SYMPTOMS OF GESTATIONAL DIABETES
Besides higher glucose levels in the blood and or urine in the mother some symptoms of gestational diabetes are :
- increased hunger or thirst
- frequent urination (outside of the normal increase in urination during pregnancy)
- Increase in blood pressure
- frequent vaginal monilial infections
- dry mouth
- fatigue which may be difficult to evaluate because many women are tired during pregnancy
WHO AND WHAT CIRCUMSTANCES MAY PUT A WOMAN AT RISK FOR GESTATIONAL DIABETES?
- obese women who are not active
- previous pregnancy with high glucose levels or gestational diabetes
- a baby with macro
- previous toxemia during a pregnancy
- women who were large babies themselves (over 9 lbs or 4.08 kg)
- having a previous large baby, also known as macrosomia,
- excessive amniotic fluid, repeated urinary infections
How might having gestational diabetes affect you or your unborn baby?
If you have gestational diabetes most of the time it goes away after you have the baby.

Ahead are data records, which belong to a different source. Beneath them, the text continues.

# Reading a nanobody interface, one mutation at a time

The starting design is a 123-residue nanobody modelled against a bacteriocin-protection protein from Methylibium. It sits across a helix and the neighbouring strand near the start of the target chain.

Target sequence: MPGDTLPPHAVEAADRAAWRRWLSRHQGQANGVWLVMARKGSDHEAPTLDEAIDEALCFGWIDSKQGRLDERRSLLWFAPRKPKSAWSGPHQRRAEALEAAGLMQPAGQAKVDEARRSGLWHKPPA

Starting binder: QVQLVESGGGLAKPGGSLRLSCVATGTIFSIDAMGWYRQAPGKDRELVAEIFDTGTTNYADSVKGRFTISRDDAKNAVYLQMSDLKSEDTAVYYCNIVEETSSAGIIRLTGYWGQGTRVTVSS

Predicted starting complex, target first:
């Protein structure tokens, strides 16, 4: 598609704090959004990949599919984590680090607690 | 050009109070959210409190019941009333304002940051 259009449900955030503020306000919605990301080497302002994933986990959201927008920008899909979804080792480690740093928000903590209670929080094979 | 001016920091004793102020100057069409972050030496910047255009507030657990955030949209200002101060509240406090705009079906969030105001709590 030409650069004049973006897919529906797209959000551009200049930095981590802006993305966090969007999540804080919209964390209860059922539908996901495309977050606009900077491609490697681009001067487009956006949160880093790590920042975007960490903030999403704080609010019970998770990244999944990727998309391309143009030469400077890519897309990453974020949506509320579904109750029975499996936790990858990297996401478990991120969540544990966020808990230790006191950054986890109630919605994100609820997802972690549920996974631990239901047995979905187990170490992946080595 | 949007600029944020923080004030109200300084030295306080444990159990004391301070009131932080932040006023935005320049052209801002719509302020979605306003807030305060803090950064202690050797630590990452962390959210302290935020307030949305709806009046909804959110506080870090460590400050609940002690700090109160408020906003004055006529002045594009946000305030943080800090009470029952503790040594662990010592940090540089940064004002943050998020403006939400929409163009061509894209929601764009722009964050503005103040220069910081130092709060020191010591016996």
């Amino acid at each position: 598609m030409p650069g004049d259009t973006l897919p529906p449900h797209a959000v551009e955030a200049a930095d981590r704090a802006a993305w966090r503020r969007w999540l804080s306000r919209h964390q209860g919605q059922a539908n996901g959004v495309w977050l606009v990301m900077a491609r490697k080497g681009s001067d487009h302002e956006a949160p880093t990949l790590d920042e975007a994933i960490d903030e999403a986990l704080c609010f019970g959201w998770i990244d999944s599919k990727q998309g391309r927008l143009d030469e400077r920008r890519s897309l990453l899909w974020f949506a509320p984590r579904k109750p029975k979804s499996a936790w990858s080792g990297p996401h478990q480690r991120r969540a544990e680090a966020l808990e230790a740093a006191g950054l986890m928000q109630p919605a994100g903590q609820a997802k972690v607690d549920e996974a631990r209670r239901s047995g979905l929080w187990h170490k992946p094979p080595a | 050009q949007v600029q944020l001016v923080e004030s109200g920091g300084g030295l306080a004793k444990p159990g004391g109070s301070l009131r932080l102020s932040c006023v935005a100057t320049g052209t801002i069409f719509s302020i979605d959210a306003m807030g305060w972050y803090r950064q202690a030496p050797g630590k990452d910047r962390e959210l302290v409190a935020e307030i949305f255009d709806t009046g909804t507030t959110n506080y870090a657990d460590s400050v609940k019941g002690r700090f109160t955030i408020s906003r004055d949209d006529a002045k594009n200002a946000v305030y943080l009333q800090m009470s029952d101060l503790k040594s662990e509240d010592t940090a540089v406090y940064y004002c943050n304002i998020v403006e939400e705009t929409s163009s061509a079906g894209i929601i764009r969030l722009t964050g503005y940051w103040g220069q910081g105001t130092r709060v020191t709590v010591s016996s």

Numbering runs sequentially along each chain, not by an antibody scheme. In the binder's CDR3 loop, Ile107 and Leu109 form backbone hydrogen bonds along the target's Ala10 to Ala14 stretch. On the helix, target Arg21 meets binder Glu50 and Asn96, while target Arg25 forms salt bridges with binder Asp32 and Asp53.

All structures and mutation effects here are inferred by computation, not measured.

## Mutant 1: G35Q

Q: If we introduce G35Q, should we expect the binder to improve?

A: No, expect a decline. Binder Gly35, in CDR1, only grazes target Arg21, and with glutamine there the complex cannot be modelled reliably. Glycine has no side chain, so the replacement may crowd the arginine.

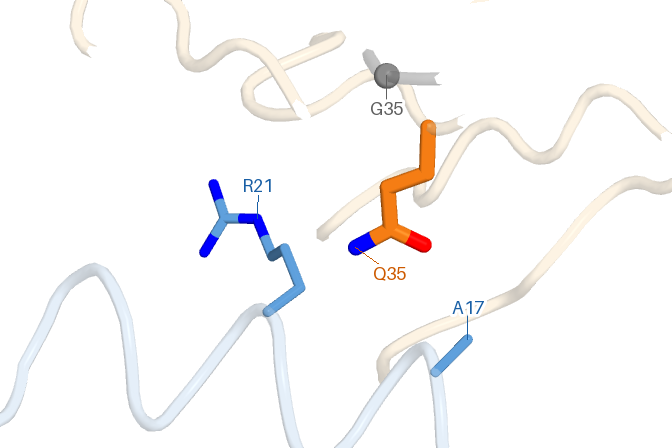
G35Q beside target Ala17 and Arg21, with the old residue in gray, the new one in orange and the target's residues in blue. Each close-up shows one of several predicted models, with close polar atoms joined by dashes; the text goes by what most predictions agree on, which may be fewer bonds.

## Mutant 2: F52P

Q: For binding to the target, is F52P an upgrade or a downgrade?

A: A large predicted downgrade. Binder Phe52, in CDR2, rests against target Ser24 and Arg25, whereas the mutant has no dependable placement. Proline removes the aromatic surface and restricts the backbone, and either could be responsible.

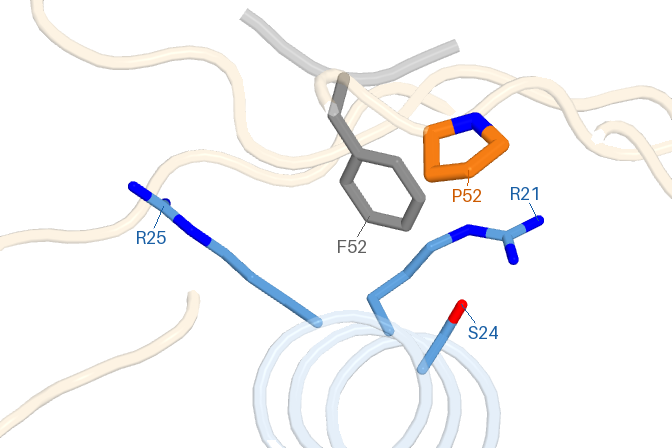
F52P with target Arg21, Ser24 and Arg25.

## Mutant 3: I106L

If not treated gestational diabetes can cause complications both during the pregnancy and possibly after. Having gestational diabetes increases the risk of the mother developing high blood pressure of preeclampsia. If a woman gets gestational diabetes during her pregnancy is she more likely to get diabetes later on.
Babies whose mothers have gestational diabetes have a greater chance of being bigger and therefore have a higher incidence of Cesarean Section or shoulder dystocia at birth.
Please check out www.marchofdimes.org gestational diabetes for further information.
The good news is that in this day and age virtually all potential risks associated with gestational diabetes can be eliminated with scrupulous control of blood sugar levels. Treatment centers around control of blood sugar levels equal to those of pregnant women who do not have gestational diabetes.
You may have to watch your diet more, rest more, especially during the third trimester. You may need to exercise daily.
Some mothers have to test their blood sugar levels daily by pricking their finger and monitoring with a handheld machine and possible insulin injections.
Unlike the past, today a mother with gestational diabetes has almost as good a chance of coming through her pregnancy and birth as any other mother and her baby. Sticking to the treatment is important. If you have higher than normal levels of glucose in your urine or blood you need to take care of yourself for your own safety and the sake of your unborn child.